Before natural gas can be used as a fuel, it must undergo extensive processing to remove almost all materials other than methane. The by-products of that processing include ethane, propane, butanes, pentanes, and higher molecular weight hydrocarbons, elemental sulfur, carbon dioxide, water vapor, and sometimes helium and nitrogen.
Natural gas is often informally referred to as simply gas, especially when compared to other energy sources such as oil or coal.
Petroleum or crude oil is a naturally occurring, toxic, flammable liquid consisting of a complex mixture of hydrocarbons of various molecular weights, and other organic compounds, that are found in geologic formations beneath the Earth's surface. Petroleum is recovered mostly through oil drilling. It is refined and separated, most easily by boiling point, into a large number of consumer products, from gasoline and kerosene to asphalt and chemical reagents used to make plastics and pharmaceuticals.
Liquefied Petroleum Gas (also called LPG, GPL, LP Gas, or autogas) is a flammable mixture of hydrocarbon gases used as a fuel in heating appliances and vehicles, and increasingly replacing chlorofluorocarbons as an aerosol propellant and a refrigerant to reduce damage to the ozone layer.
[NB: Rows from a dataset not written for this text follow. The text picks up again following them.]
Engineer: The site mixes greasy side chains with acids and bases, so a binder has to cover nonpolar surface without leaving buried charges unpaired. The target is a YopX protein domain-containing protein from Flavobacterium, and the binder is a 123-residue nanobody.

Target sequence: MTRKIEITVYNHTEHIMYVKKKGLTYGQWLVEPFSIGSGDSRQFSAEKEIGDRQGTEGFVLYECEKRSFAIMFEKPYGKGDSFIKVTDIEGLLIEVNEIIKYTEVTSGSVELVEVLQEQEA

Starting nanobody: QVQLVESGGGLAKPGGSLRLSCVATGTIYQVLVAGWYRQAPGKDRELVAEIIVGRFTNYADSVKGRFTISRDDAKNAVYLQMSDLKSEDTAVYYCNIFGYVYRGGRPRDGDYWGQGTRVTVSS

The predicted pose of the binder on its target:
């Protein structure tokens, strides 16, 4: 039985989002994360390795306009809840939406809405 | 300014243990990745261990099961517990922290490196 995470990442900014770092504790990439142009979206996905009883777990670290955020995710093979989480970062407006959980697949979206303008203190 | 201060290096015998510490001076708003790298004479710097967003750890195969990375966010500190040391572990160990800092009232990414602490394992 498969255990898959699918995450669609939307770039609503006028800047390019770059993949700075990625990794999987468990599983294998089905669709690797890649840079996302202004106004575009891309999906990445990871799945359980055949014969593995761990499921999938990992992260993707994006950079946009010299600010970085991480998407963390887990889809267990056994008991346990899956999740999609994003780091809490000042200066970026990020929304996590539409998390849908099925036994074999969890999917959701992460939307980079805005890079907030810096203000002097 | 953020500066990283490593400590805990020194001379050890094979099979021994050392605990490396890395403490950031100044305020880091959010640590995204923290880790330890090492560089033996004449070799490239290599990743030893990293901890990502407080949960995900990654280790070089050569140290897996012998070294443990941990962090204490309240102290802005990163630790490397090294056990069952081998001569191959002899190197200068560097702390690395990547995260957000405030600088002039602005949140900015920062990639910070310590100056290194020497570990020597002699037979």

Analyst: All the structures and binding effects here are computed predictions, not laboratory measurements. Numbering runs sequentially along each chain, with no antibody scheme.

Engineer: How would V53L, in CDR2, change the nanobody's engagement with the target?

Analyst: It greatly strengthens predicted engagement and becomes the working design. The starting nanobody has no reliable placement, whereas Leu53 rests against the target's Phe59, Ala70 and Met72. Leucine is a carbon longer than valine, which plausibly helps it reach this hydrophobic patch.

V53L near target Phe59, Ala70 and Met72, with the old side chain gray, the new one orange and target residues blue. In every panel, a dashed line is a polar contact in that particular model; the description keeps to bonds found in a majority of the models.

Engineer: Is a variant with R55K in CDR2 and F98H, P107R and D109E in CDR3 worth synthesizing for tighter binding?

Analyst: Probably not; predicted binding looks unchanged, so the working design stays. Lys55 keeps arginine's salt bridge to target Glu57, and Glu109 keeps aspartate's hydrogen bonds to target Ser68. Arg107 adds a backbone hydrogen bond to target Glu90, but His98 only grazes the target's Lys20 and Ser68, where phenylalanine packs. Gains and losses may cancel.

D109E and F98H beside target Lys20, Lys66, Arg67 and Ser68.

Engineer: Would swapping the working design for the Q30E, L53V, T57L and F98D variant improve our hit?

Varieties of LPG bought and sold include mixes that are primarily propane, mixes that are primarily butane, and - most common - mixes including both propane C3H8 and butane C4H10, depending on the season — in winter more propane, in summer more butane. Propylene and butylenes are usually also present in small concentration. A powerful odorant, ethanethiol, is added so that leaks can be detected easily. The international standard is EN 589. In the United States, thiophene or amyl mercaptan are also approved odorants.
LPG is a low-carbon-emitting hydrocarbon fuel available in rural areas, emitting 81% of the CO2 per kWh produced by oil, 70% of that of coal, and less than 50% of that emitted by coal-generated electricity distributed via the grid. Being a mix of propane and butane, LPG emits less carbon per joule than butane but more carbon per joule than propane. As a low-carbon, low-polluting fossil fuel, LPG is recognised by governments around the world for the contribution it can make towards improved indoor and outdoor air quality and reduced greenhouse gas emissions. LPG is widely available and can be used for hundreds of commercial and domestic applications. LPG is also used alongside renewable technologies, as well as with decentralized electricity generation (Combined heat and power systems — See Uses - Rural heating) to help reduce carbon emissions on a local level.
LPG is synthesised by refining petroleum or wet natural gas, and is usually derived from fossil fuel sources, being manufactured during the refining of crude oil, or extracted from oil or gas streams as they emerge from the ground. It was first produced in 1910 by Dr. Walter Snelling, and the first commercial products appeared in 1912. It currently provides about 3% of the energy consumed, and burns cleanly with no soot and very few sulfur emissions, posing no ground or water pollution hazards. LPG has a typical specific calorific value of 46.1 MJ/kg compared with 42.5 MJ/kg for fuel-oil and 43.5 MJ/kg for premium grade petrol (gasoline). However, its energy density per volume unit of 26 MJ/l is lower than either that of petrol or fuel-oil.